---- Material for this task

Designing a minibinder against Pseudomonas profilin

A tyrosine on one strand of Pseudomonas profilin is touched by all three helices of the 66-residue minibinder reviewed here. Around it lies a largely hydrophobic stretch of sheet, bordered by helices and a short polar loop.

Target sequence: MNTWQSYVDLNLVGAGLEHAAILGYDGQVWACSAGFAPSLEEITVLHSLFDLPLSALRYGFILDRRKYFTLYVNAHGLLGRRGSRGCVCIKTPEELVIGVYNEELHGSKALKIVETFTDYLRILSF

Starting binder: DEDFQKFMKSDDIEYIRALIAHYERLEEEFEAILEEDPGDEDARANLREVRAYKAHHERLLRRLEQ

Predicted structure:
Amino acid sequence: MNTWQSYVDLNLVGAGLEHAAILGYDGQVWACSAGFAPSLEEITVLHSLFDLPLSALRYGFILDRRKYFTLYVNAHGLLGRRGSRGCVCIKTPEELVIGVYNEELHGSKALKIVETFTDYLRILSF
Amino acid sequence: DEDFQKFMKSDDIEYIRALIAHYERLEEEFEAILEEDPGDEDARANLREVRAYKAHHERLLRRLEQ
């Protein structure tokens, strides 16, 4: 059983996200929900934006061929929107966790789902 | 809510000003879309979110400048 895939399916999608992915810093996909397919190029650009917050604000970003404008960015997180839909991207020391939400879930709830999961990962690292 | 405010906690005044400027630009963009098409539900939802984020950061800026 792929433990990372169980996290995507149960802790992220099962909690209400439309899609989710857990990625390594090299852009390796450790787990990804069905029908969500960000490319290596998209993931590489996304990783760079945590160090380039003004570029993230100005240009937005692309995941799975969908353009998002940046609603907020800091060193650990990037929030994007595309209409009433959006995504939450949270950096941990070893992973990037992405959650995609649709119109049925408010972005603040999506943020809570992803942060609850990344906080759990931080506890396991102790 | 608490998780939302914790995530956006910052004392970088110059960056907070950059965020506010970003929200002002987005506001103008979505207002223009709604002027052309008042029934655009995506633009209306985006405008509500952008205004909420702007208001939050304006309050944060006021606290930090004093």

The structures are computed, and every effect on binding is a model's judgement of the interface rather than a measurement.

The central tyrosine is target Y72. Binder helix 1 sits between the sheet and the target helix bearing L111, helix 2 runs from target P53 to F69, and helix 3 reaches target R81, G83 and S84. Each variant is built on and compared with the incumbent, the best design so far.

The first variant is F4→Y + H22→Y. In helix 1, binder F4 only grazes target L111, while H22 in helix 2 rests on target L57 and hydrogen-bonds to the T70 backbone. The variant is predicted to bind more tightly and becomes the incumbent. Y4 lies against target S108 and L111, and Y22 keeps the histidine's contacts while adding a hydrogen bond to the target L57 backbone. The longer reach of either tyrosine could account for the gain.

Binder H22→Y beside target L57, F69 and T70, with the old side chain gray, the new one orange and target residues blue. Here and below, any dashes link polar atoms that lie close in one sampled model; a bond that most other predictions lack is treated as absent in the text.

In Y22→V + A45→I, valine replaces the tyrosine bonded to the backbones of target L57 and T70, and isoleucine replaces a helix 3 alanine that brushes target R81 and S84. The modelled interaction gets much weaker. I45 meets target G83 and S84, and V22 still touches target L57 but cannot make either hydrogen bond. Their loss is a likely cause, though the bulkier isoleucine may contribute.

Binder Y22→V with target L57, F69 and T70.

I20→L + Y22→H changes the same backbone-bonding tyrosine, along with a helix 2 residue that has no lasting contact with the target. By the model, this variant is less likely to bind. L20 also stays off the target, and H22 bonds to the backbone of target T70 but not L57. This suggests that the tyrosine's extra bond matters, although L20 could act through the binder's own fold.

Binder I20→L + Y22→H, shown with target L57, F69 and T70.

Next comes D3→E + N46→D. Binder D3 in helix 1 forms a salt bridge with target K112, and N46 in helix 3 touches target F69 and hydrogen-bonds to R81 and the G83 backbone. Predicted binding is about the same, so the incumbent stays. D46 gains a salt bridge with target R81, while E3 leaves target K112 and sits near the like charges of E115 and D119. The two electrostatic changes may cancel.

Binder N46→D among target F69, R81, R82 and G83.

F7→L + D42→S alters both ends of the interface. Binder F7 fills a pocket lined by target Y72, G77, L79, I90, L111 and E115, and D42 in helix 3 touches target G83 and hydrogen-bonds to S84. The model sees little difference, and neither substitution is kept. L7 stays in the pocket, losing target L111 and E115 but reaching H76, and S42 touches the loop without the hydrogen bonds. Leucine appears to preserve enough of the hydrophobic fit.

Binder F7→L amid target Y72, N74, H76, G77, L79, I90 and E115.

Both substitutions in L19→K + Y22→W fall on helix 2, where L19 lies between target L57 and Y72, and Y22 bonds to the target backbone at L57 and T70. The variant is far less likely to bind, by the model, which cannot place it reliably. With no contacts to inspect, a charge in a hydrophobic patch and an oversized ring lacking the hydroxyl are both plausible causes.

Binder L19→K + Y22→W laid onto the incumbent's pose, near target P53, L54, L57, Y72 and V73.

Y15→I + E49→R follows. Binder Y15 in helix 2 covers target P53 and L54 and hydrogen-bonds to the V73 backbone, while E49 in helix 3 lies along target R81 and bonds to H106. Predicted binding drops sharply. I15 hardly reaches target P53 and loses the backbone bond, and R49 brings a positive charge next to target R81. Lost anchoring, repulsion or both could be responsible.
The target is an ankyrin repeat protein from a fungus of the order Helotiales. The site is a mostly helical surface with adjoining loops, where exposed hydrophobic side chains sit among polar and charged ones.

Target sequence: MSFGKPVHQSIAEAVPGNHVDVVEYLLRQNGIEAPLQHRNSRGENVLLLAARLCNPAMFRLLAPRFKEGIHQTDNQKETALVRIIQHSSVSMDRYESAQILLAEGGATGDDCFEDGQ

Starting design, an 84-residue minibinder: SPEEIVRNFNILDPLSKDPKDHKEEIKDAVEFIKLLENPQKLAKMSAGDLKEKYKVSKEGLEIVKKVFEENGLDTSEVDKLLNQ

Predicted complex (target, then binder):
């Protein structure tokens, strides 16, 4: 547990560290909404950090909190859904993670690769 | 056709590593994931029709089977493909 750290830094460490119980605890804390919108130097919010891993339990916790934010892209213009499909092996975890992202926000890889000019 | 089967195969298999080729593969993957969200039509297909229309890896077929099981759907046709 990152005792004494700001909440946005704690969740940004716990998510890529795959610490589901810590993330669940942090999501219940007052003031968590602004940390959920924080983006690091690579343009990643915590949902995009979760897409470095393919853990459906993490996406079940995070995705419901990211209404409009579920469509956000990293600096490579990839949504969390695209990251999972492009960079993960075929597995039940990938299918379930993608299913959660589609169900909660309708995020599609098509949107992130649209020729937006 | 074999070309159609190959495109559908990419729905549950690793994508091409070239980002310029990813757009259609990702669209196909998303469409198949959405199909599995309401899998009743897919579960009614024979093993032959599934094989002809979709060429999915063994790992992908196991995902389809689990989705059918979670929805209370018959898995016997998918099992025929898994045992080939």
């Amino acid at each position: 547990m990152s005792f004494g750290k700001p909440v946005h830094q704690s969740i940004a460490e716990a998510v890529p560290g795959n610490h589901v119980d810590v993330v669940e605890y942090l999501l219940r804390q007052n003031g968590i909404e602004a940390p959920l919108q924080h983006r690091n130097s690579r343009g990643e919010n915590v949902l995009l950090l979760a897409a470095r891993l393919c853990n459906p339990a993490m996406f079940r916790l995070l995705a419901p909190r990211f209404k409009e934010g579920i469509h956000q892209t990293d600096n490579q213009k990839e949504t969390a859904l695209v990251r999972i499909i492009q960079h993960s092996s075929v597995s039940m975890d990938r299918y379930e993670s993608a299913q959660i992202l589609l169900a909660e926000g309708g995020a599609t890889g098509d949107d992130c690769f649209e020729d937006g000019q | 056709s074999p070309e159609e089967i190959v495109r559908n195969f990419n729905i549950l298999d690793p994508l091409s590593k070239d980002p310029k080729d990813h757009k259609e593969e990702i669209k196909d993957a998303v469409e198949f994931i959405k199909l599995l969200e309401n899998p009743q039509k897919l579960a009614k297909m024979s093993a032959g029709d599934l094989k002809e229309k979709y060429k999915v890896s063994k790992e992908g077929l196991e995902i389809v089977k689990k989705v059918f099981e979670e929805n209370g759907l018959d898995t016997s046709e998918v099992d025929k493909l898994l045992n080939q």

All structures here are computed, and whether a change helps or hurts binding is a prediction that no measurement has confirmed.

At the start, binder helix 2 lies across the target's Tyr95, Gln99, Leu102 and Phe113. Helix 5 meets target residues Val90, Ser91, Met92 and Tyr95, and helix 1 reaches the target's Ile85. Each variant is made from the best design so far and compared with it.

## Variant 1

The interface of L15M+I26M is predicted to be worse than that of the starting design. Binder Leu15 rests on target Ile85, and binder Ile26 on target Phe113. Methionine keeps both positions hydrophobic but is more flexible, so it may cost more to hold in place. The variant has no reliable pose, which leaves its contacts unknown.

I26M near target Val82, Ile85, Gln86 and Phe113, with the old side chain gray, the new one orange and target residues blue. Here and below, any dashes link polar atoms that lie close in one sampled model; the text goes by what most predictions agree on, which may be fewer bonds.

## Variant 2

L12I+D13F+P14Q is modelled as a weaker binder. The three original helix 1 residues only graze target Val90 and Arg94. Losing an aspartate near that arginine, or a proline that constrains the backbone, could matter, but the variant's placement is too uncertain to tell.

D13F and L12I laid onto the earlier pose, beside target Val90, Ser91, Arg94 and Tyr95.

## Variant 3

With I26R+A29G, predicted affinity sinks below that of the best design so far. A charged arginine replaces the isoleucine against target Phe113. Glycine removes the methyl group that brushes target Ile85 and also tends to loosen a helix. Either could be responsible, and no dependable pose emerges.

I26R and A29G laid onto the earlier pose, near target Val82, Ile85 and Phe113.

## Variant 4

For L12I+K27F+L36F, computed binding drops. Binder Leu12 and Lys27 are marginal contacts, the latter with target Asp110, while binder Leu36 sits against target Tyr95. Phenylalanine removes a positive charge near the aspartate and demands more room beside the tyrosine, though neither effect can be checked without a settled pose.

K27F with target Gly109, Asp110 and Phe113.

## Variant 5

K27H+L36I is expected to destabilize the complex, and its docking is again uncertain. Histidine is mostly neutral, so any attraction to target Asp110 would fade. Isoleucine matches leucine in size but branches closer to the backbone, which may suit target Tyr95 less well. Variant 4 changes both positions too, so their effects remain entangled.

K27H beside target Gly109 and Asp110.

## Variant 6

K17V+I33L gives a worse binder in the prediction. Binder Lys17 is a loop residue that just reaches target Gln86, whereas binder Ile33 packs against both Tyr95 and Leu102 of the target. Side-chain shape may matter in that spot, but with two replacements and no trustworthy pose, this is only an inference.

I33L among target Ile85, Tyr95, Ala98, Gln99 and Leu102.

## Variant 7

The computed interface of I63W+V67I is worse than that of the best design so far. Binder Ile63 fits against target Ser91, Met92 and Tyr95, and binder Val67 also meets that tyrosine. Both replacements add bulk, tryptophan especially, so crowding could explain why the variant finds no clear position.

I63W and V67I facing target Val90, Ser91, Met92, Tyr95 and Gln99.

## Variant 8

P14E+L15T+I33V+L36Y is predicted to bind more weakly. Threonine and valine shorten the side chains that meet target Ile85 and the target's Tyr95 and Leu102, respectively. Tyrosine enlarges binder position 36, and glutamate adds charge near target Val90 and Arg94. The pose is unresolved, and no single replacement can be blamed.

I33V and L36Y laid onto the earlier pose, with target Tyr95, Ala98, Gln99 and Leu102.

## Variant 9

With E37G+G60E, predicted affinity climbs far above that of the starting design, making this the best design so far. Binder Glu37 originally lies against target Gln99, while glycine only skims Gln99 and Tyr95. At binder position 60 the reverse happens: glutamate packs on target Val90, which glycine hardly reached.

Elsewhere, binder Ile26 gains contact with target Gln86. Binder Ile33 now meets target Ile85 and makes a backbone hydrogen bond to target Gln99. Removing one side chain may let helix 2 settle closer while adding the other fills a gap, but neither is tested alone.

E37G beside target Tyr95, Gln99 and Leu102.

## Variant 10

--------

Task description: Leave out every line above except those from the line with "Starting design, an" up to and including the line with "Predicted complex (target, then", and copy those exactly.

Result of the task:
Starting design, an 84-residue minibinder: SPEEIVRNFNILDPLSKDPKDHKEEIKDAVEFIKLLENPQKLAKMSAGDLKEKYKVSKEGLEIVKKVFEENGLDTSEVDKLLNQ

Predicted complex (target, then binder):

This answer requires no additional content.